We were first introduced to Sapphire late last year, during Comdex. It was an immediate standout in a sea of “been there” and “done that,” due in part to a unique product that demonstrated originality. That card, the Sapphire Atlantis 9700 Pro Ultimate, was a standard RADEON 9700 Pro card equipped with a Zalman ZM80 heat pipe cooler designed to run silently without any sort of performance sacrifice. Of course, the card carried a price premium when it debuted. And as well it should have – it included the large cooler, a software bundle and a package of cables to enable television output and a second display, either VGA or DVI.
Fast-forward eight months, and the video card market has changed considerably. Mainly, NVIDIA’s GeForce FX 5900 Ultra is finally available and competing head-to-head with ATI’s flagship, the RADEON 9800 Pro. Both products are extremely complex. And as a result, there hasn’t been much in the way of innovation from third-party hardware vendors peddling high-end graphics cards. Wave after wave of reference boards pass through our labs, undifferentiated for the most part. This isn’t to say reference designs are bad. Clearly, ATI and NVIDIA both back their processors with plentiful resources, the result of which is a stable graphics platform for gaming. But at the same time, reviewing reference boards can be an arduous undertaking. After all, each card performs comparably and the only points for comparison are price, bundle, and availability.
Sapphire: Stepping Out
These days, gargantuan cases are giving way to chic small form factor systems that often sport similar feature sets and comparable performance. The obvious tradeoff is a reduction in expandability – most boast an AGP slot and a single PCI slot. The natural extension of smaller cases is a push for less noise. Shuttle’s systems can be cooled with a single fan and smaller mini-ITX boards often make due with a simple heat sink.

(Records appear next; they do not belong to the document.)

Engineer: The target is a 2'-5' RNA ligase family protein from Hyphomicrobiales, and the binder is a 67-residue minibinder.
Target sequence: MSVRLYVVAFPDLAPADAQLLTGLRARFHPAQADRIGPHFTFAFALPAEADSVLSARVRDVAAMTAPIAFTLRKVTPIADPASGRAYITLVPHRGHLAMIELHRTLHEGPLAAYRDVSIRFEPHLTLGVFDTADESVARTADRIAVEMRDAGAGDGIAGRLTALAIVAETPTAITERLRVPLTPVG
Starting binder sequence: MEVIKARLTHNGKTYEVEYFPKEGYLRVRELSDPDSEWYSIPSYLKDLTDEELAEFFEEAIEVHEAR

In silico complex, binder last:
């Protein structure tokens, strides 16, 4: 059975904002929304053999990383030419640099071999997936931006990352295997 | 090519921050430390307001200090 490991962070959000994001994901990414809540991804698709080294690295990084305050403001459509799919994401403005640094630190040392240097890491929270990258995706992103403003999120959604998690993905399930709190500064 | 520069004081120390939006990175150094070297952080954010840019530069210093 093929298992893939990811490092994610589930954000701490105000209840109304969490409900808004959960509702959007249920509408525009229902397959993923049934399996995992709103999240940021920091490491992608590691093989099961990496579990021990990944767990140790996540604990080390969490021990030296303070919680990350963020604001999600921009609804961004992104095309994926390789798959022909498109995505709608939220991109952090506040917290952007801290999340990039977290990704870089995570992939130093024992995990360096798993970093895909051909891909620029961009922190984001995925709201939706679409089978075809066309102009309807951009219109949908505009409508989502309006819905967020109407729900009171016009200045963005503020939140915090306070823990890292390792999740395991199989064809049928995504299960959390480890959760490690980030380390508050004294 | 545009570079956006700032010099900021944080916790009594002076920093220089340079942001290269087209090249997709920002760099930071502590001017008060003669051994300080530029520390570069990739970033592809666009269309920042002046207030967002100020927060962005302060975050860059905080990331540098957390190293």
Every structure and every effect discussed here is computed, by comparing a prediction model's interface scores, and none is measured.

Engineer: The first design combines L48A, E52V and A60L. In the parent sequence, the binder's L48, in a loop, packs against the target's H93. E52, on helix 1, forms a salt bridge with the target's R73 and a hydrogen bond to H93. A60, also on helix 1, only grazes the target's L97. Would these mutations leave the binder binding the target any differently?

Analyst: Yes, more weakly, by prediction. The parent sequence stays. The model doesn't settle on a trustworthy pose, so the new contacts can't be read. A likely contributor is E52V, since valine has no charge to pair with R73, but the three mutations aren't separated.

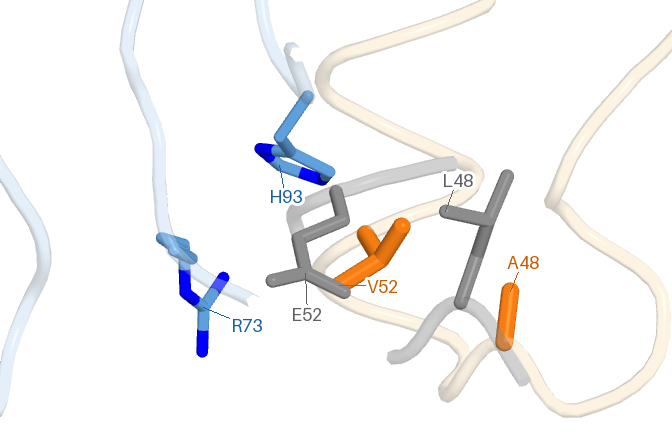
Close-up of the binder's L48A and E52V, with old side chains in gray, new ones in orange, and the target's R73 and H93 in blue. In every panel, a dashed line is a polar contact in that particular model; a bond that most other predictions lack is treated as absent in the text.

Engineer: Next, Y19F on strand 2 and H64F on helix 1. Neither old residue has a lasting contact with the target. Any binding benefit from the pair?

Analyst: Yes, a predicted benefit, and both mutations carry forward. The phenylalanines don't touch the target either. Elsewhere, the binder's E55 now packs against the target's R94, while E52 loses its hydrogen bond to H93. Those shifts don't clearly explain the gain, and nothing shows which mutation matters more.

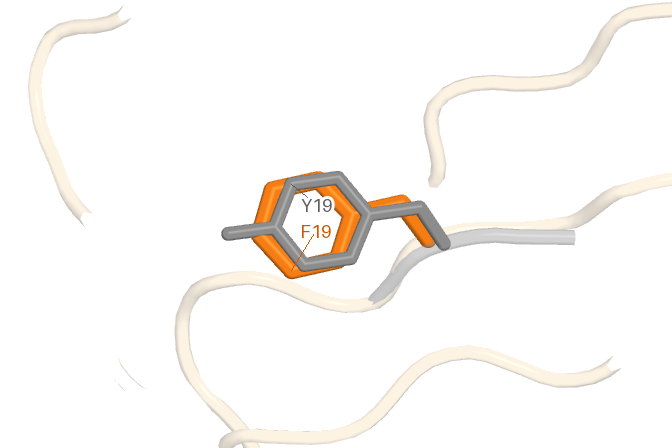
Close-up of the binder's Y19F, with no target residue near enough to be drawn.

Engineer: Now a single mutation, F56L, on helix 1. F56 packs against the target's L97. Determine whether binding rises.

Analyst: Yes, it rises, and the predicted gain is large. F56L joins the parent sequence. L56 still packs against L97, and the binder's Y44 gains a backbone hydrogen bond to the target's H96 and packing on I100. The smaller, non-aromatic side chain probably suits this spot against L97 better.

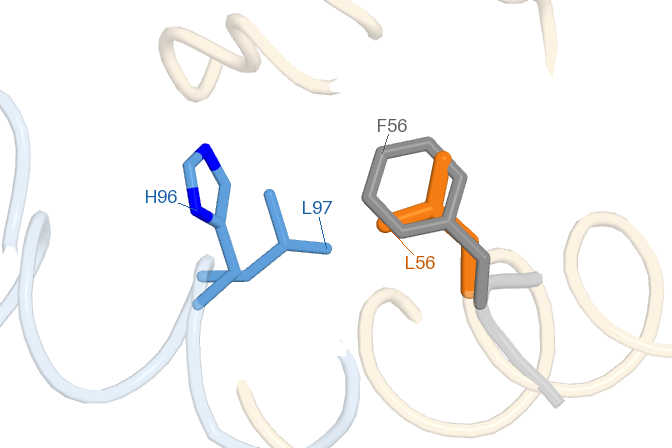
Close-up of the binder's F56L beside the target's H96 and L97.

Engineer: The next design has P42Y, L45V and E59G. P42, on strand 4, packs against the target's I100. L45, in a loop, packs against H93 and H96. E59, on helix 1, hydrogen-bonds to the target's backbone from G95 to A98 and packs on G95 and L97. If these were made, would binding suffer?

Recognizing that silent PCs are becoming evermore popular, Sapphire has designed another card bearing the ‘Ultimate’ moniker - this one is based on the RADEON 9800 Pro board. As with all of the other 9800 Pro products seen thus far, the Sapphire Atlantis 9800 Pro Ultimate centers on a reference board. However, it is covered with a Zalman VGA cooler from the ZM80 family.

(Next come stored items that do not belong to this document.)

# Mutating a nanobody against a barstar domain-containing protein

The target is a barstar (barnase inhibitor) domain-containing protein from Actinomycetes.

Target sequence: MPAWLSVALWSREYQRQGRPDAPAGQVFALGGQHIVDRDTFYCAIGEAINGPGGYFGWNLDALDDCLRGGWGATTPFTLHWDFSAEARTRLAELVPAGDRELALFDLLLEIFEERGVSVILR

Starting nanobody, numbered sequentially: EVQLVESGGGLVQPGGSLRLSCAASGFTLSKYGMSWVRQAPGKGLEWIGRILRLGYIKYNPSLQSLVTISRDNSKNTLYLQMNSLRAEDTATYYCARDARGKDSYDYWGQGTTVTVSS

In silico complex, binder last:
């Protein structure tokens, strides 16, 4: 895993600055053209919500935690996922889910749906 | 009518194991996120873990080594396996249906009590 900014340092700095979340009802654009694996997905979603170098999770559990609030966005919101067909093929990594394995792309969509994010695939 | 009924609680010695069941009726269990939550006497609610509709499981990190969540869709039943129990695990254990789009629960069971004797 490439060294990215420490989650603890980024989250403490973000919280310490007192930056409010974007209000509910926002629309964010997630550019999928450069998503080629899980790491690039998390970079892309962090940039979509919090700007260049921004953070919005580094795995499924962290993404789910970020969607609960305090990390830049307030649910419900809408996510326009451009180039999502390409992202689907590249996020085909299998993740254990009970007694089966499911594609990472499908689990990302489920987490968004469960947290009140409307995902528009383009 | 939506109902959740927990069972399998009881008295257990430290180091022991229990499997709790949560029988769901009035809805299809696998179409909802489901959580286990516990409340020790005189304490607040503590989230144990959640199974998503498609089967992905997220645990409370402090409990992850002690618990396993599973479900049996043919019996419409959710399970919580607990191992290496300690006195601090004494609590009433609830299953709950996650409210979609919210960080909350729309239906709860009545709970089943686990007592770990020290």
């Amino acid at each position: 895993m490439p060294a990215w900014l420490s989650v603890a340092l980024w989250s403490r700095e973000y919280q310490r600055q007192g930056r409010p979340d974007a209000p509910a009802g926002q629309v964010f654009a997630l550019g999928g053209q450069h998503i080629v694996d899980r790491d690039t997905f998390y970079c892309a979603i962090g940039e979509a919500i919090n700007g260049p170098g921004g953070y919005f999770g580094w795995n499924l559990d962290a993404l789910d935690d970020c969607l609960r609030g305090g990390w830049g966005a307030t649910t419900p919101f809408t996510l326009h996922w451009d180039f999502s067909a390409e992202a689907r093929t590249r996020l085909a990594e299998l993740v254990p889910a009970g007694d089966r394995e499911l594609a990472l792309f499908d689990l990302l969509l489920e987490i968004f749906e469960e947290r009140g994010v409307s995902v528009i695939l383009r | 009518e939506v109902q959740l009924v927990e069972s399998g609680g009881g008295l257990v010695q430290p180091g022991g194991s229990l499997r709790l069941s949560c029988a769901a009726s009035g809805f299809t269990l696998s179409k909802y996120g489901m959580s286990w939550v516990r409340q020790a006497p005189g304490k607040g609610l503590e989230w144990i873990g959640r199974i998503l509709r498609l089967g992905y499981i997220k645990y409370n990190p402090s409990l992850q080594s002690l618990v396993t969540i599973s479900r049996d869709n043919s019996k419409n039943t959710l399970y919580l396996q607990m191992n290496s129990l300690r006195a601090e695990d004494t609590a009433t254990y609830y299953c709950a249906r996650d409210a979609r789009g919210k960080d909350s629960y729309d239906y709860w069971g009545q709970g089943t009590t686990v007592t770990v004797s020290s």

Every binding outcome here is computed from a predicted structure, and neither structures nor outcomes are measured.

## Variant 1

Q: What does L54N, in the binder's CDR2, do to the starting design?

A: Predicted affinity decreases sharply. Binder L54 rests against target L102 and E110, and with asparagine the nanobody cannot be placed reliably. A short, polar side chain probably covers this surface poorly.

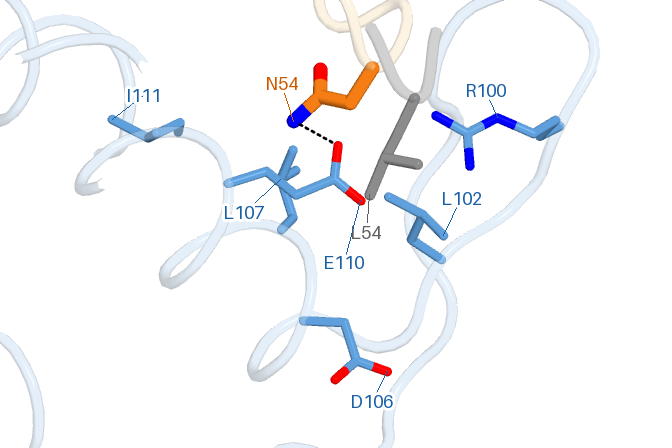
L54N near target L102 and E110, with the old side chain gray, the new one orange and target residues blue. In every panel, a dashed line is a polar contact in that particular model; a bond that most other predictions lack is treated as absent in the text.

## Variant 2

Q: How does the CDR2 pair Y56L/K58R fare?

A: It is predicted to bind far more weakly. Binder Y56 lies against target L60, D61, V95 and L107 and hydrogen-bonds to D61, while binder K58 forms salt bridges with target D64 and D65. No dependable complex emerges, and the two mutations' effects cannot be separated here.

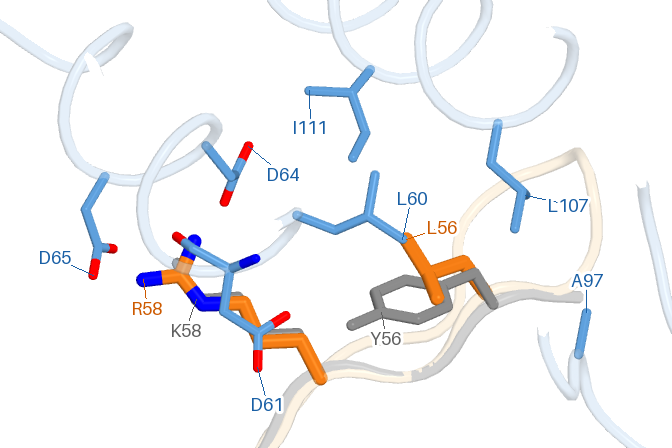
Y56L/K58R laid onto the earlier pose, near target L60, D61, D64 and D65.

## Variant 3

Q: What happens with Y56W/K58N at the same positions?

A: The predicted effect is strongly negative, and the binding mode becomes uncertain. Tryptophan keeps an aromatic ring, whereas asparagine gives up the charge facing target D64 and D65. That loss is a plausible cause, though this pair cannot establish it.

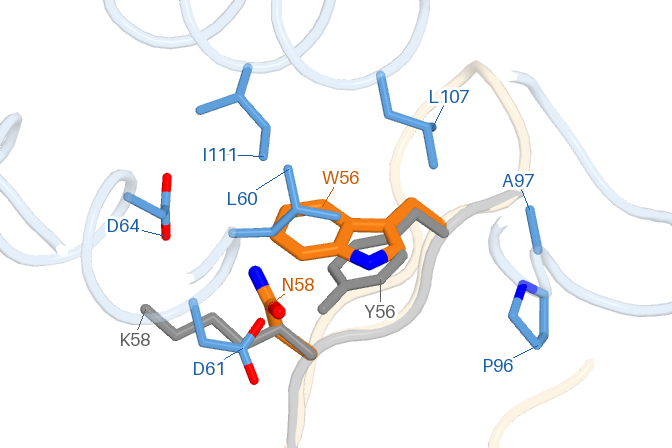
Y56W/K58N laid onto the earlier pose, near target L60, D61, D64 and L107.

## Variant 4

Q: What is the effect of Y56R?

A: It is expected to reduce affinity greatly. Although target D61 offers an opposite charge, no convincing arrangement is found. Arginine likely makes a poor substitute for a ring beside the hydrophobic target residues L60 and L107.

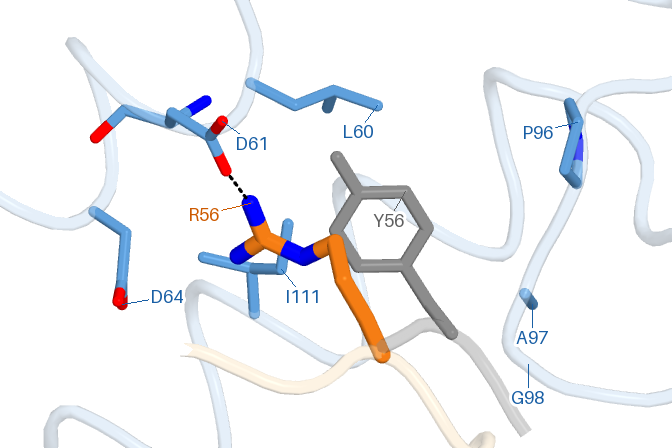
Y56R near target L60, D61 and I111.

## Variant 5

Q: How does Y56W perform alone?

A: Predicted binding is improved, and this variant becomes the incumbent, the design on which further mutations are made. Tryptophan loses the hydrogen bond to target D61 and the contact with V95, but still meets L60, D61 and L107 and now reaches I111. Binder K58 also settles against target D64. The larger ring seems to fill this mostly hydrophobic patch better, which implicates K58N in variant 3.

Sapphire's 9700 Ultimate (black)
and 9800 Ultimate (red)
Bottom of the Ultimate cards
To recap, the RADEON 9800 Pro reference board is based on the ATI R350 Visual Processing Unit clocked at 380MHz. It is, of course, fully compliant with DirectX 9 and it sports a couple of features not found on its predecessor, the RADEON 9700 Pro. The first is called an F-buffer, a FIFO buffer within the chip’s core that theoretically enables fragment shader programs of unlimited length. We’ve yet to see a game that utilizes the DirectX 9 feature set, so it remains to be seen what, if any, effect the F-buffer has in real-world apps, especially since massive shader programs have a particularly adverse effect on performance. Additionally, R350 has an enhanced memory controller and Z cache said to augment stencil buffer performance. The cumulative result is a marked improvement in especially intensive situations, such as anti-aliasing at high resolutions. These features are common to all RADEON 9800 Pro cards, though. What makes the Atlantis 9800 Pro Ultimate noteworthy is its method for cooling.